### Data for processing
━━━━━━━━━━━━━━━━━━━━
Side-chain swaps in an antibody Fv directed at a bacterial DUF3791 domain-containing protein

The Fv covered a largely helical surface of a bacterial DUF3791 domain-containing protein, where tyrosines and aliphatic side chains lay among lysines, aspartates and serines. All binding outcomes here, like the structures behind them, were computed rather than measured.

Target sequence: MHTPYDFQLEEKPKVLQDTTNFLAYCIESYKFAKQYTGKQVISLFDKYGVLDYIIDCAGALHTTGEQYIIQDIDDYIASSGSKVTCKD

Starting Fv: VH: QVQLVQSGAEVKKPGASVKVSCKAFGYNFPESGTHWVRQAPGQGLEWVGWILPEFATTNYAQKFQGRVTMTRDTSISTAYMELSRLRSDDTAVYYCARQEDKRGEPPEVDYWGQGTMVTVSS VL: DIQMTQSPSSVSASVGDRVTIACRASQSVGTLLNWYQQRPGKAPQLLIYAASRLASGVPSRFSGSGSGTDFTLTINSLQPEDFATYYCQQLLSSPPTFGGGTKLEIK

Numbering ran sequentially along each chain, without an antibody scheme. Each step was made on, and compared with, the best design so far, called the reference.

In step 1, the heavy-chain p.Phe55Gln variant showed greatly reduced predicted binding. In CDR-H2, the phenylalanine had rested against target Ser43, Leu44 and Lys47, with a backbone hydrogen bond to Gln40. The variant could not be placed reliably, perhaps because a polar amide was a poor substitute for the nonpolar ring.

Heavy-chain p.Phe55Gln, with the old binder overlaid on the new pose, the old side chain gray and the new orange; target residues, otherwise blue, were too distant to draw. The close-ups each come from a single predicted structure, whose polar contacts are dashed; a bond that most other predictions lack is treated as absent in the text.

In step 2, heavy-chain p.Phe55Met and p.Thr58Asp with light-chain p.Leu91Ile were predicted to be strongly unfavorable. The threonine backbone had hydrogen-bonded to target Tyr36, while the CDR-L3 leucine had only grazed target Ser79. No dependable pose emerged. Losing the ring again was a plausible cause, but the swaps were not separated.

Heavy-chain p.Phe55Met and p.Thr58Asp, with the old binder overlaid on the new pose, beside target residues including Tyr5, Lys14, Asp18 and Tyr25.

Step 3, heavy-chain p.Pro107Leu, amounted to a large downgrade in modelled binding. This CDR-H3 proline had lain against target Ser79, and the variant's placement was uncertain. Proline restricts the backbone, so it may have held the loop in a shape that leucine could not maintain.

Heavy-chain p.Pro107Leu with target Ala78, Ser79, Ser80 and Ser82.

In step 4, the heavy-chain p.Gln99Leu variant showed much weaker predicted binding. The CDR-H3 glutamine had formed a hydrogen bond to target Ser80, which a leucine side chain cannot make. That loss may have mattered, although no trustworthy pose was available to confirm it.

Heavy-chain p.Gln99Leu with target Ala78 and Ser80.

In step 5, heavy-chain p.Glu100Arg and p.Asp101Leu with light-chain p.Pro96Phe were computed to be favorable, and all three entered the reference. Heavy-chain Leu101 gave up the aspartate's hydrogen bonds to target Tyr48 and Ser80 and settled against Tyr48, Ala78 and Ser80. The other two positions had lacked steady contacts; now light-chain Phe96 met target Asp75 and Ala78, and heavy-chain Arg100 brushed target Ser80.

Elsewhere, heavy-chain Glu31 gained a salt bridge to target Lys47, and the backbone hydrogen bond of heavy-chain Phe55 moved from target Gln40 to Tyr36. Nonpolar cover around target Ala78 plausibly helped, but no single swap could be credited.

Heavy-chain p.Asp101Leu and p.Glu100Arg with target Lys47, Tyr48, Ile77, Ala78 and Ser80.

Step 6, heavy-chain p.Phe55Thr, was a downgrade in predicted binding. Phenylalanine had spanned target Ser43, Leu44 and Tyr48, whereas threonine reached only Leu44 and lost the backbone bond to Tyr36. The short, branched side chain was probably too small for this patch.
━━━━━━━━━━━━━━━━━━━━
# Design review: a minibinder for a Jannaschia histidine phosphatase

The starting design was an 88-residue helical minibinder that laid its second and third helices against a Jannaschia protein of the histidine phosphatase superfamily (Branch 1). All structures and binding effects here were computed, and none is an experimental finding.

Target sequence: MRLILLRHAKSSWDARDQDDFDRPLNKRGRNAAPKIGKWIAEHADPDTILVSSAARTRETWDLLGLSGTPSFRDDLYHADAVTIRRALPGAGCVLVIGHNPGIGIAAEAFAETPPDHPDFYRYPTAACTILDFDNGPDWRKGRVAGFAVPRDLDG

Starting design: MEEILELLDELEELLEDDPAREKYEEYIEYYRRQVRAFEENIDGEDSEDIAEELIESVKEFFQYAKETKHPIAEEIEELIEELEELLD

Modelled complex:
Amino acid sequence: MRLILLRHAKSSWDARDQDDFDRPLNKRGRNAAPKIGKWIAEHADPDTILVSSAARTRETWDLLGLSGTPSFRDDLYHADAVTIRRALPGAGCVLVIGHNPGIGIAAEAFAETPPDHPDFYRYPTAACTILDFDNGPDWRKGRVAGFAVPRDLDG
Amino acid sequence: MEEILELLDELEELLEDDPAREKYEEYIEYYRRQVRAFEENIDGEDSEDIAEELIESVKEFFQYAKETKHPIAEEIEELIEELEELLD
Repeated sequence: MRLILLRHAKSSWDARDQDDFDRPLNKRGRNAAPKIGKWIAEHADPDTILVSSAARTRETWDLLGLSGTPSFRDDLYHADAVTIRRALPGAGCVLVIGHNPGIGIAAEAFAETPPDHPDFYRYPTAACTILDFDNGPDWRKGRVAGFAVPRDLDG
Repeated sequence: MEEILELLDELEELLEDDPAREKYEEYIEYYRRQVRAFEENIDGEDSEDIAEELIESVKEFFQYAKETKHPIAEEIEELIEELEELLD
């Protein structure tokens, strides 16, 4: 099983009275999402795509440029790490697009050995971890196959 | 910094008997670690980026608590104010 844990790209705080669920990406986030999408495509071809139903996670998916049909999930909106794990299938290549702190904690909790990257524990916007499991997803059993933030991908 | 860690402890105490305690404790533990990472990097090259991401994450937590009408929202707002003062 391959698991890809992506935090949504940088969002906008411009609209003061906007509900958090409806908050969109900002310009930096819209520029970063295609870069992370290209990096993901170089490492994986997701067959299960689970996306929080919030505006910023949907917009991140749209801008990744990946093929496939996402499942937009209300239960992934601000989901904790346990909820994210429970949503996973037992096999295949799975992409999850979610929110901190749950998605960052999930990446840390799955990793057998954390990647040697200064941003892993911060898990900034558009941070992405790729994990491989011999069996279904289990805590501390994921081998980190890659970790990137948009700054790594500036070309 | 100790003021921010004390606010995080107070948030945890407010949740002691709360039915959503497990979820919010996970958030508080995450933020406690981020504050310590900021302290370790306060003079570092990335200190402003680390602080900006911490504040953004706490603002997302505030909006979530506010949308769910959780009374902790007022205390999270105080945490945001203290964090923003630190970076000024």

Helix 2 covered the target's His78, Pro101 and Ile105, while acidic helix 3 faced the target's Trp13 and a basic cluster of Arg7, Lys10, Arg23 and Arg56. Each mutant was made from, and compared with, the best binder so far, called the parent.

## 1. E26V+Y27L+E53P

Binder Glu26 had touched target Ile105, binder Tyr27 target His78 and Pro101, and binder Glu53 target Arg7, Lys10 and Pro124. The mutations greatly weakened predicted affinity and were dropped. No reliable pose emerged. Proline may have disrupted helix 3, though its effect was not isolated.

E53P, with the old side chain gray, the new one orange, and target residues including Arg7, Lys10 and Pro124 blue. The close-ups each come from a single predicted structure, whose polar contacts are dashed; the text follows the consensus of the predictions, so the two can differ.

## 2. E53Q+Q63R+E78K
━━━━━━━━━━━━━━━━━━━━
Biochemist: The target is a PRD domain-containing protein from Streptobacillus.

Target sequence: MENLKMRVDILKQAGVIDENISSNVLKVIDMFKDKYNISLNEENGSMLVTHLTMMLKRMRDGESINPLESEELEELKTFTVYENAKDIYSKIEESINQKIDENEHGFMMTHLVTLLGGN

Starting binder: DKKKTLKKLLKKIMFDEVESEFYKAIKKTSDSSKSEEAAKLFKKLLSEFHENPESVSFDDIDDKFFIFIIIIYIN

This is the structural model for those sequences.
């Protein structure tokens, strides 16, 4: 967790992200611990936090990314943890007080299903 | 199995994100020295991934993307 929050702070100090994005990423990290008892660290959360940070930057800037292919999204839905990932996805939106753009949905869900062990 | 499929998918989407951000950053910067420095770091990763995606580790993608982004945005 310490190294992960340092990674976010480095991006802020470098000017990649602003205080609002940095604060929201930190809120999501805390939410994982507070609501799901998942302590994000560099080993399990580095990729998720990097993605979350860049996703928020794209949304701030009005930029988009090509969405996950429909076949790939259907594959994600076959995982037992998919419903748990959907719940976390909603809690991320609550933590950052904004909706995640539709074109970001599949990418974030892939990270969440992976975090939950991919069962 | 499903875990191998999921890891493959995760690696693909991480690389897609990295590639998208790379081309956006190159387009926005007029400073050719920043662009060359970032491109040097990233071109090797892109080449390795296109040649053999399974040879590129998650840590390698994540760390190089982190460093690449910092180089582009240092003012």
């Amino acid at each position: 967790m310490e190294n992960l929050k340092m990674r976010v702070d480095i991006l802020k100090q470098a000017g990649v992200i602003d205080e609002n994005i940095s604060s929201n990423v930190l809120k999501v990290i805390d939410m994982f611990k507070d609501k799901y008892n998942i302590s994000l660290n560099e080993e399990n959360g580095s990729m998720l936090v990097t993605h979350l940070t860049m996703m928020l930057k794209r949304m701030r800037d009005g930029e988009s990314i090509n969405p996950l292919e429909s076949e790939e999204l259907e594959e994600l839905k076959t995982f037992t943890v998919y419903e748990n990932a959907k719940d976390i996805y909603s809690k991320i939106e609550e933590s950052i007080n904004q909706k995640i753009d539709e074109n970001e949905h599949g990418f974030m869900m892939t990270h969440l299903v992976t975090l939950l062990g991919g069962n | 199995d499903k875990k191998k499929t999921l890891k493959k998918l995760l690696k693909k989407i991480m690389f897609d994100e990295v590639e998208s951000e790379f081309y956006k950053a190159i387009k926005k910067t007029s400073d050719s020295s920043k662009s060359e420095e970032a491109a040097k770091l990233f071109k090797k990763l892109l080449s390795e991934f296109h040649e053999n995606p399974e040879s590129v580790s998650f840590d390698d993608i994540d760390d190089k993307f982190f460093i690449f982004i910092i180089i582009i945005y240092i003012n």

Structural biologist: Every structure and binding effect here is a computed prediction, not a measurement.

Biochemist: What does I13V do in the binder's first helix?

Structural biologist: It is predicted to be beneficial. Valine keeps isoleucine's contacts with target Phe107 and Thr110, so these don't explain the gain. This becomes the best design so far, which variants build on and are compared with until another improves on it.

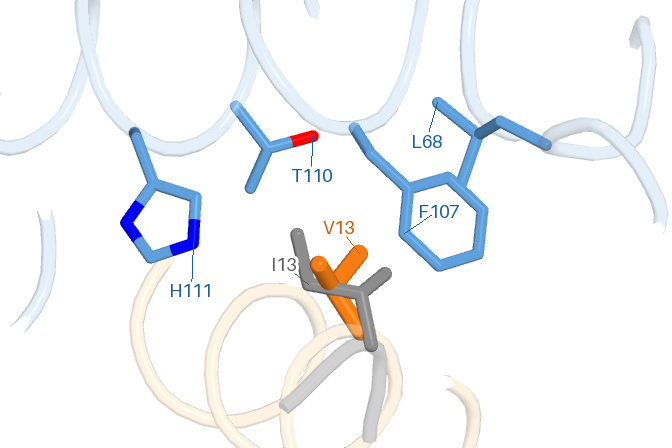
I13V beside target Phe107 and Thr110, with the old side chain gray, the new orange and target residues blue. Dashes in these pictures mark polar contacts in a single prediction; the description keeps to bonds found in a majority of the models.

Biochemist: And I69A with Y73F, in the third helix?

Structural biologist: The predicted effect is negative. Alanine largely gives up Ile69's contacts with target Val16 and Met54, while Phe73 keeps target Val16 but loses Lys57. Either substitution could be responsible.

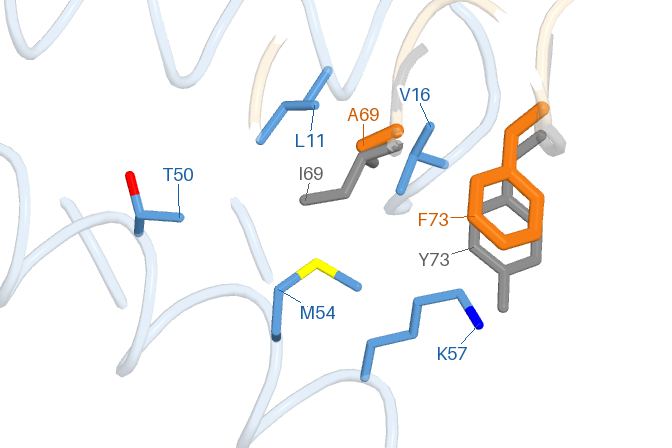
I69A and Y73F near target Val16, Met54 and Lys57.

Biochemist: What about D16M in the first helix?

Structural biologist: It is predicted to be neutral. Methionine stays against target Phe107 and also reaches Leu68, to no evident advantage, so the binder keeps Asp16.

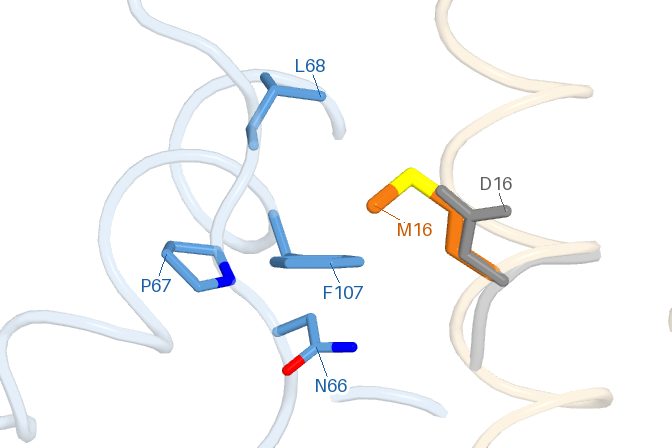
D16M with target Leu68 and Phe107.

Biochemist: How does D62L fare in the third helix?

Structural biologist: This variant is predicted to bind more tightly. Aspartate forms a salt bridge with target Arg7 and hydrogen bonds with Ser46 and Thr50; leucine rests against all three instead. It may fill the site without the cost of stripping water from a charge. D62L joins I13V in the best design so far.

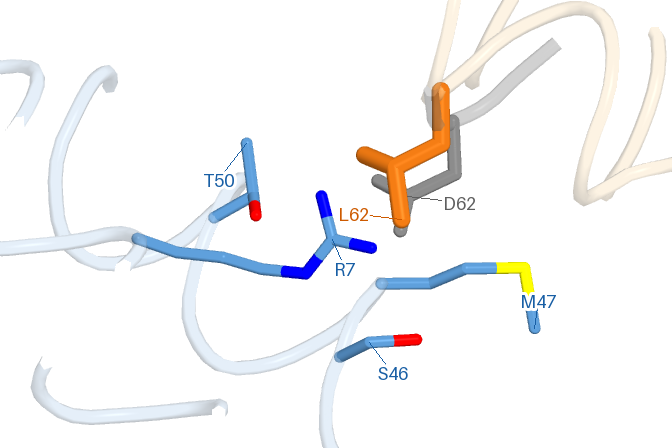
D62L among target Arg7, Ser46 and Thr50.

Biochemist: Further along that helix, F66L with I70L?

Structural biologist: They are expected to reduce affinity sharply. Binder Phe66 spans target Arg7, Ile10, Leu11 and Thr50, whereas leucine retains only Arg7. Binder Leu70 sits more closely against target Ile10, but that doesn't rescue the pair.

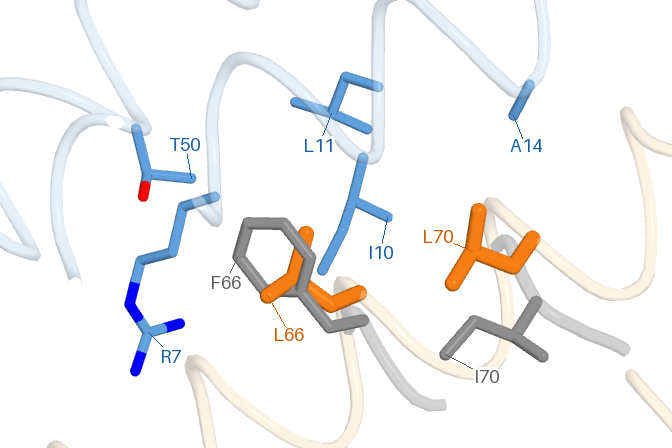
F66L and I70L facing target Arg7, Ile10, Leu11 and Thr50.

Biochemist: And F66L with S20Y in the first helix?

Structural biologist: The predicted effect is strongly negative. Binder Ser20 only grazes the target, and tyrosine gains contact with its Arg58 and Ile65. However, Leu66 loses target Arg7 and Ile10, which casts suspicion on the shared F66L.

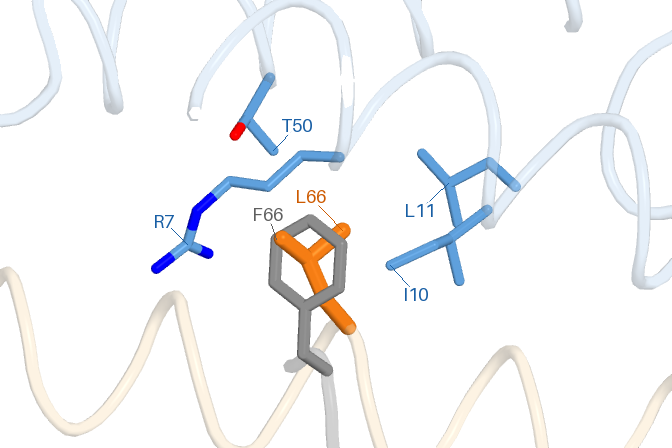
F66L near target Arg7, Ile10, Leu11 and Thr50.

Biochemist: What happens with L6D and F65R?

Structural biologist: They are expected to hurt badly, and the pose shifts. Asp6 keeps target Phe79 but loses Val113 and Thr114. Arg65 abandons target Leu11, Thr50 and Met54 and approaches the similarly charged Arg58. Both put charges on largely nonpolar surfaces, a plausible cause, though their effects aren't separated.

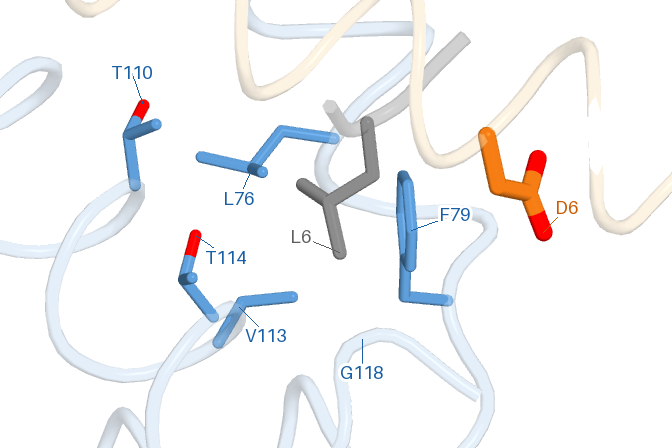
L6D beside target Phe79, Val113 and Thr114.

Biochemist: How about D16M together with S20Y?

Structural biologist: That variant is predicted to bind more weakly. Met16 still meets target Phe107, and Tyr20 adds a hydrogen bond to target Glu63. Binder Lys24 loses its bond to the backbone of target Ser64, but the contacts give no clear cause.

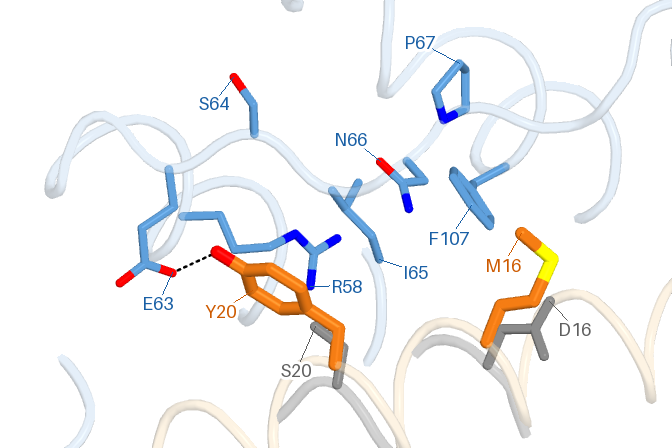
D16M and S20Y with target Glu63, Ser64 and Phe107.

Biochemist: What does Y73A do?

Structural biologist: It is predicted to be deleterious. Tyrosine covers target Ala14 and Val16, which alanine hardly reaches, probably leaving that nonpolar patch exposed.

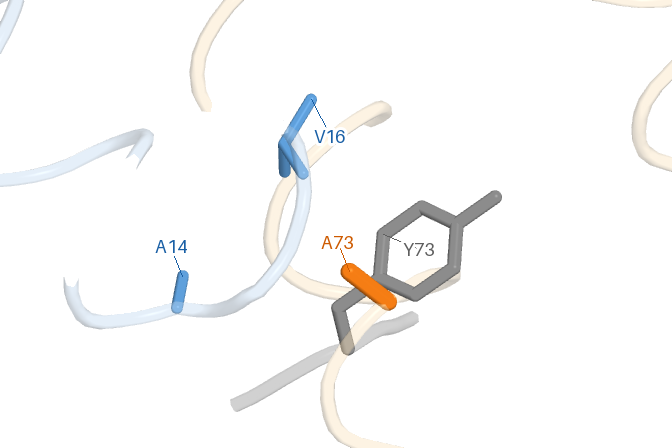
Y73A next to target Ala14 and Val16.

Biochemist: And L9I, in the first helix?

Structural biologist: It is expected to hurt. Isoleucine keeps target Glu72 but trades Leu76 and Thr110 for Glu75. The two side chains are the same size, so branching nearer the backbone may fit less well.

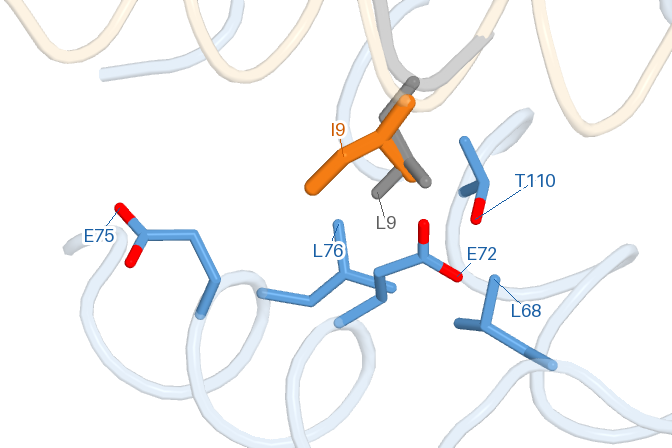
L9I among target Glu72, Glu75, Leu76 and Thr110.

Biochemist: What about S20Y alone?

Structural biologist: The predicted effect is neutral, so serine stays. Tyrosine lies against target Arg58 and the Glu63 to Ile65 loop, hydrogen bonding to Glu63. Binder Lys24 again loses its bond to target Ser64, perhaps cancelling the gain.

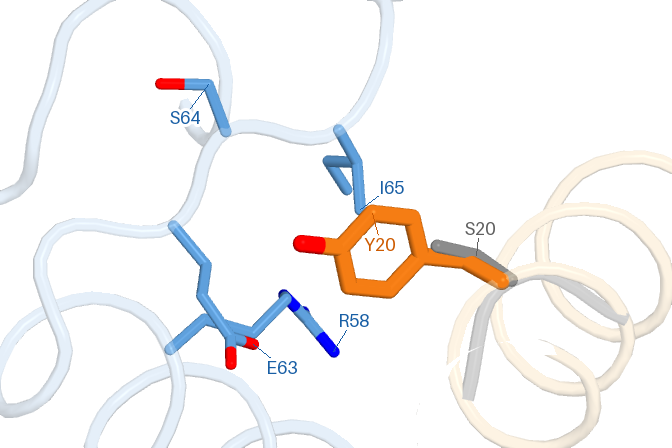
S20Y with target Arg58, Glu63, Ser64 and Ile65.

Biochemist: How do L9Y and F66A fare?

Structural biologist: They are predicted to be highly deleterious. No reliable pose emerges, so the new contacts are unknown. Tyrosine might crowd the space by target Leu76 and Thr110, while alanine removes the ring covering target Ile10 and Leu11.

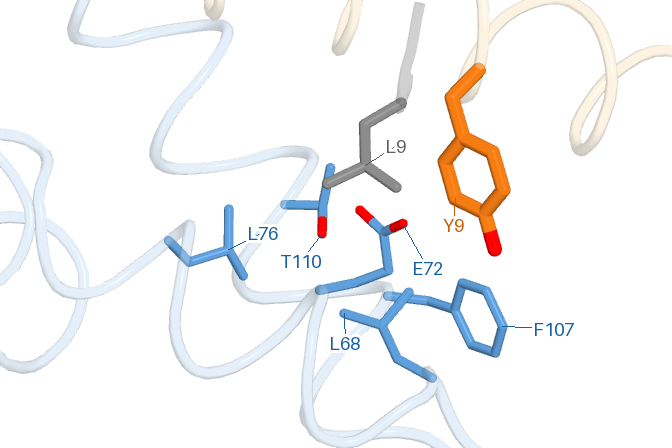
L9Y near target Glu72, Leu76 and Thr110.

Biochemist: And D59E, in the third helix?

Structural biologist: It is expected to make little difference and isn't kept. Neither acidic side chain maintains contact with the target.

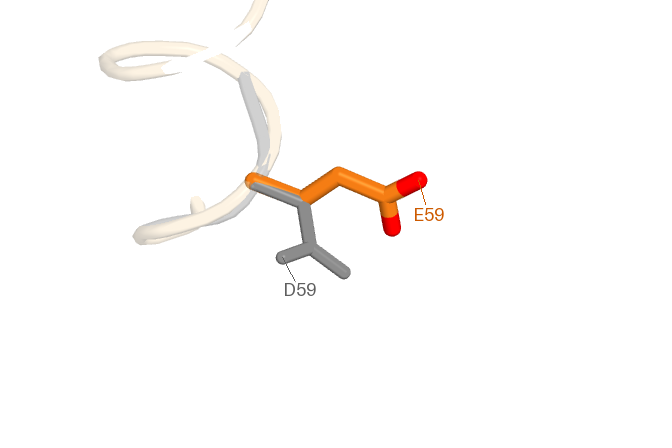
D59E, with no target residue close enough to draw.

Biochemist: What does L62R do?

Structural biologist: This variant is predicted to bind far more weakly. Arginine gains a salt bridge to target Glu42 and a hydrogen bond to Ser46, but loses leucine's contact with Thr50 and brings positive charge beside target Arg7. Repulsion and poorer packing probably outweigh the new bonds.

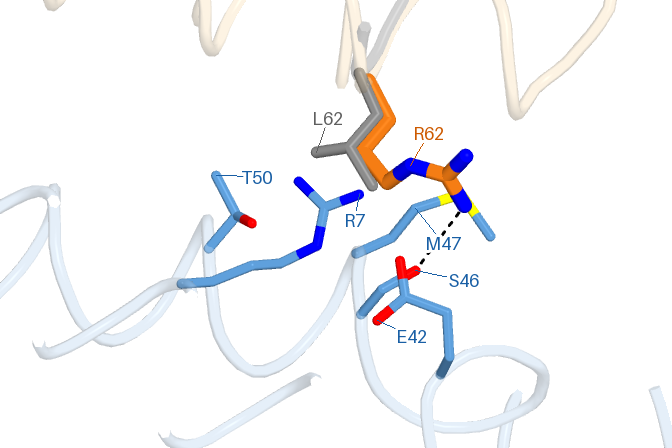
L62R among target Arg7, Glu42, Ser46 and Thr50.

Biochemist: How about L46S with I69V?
━━━━━━━━━━━━━━━━━━━━
### What you have to do
Find the string "first" in the listing and return every line that holds it.

### Solution below
Biochemist: What does I13V do in the binder's first helix?
Biochemist: What about D16M in the first helix?
Biochemist: And F66L with S20Y in the first helix?
Biochemist: And L9I, in the first helix?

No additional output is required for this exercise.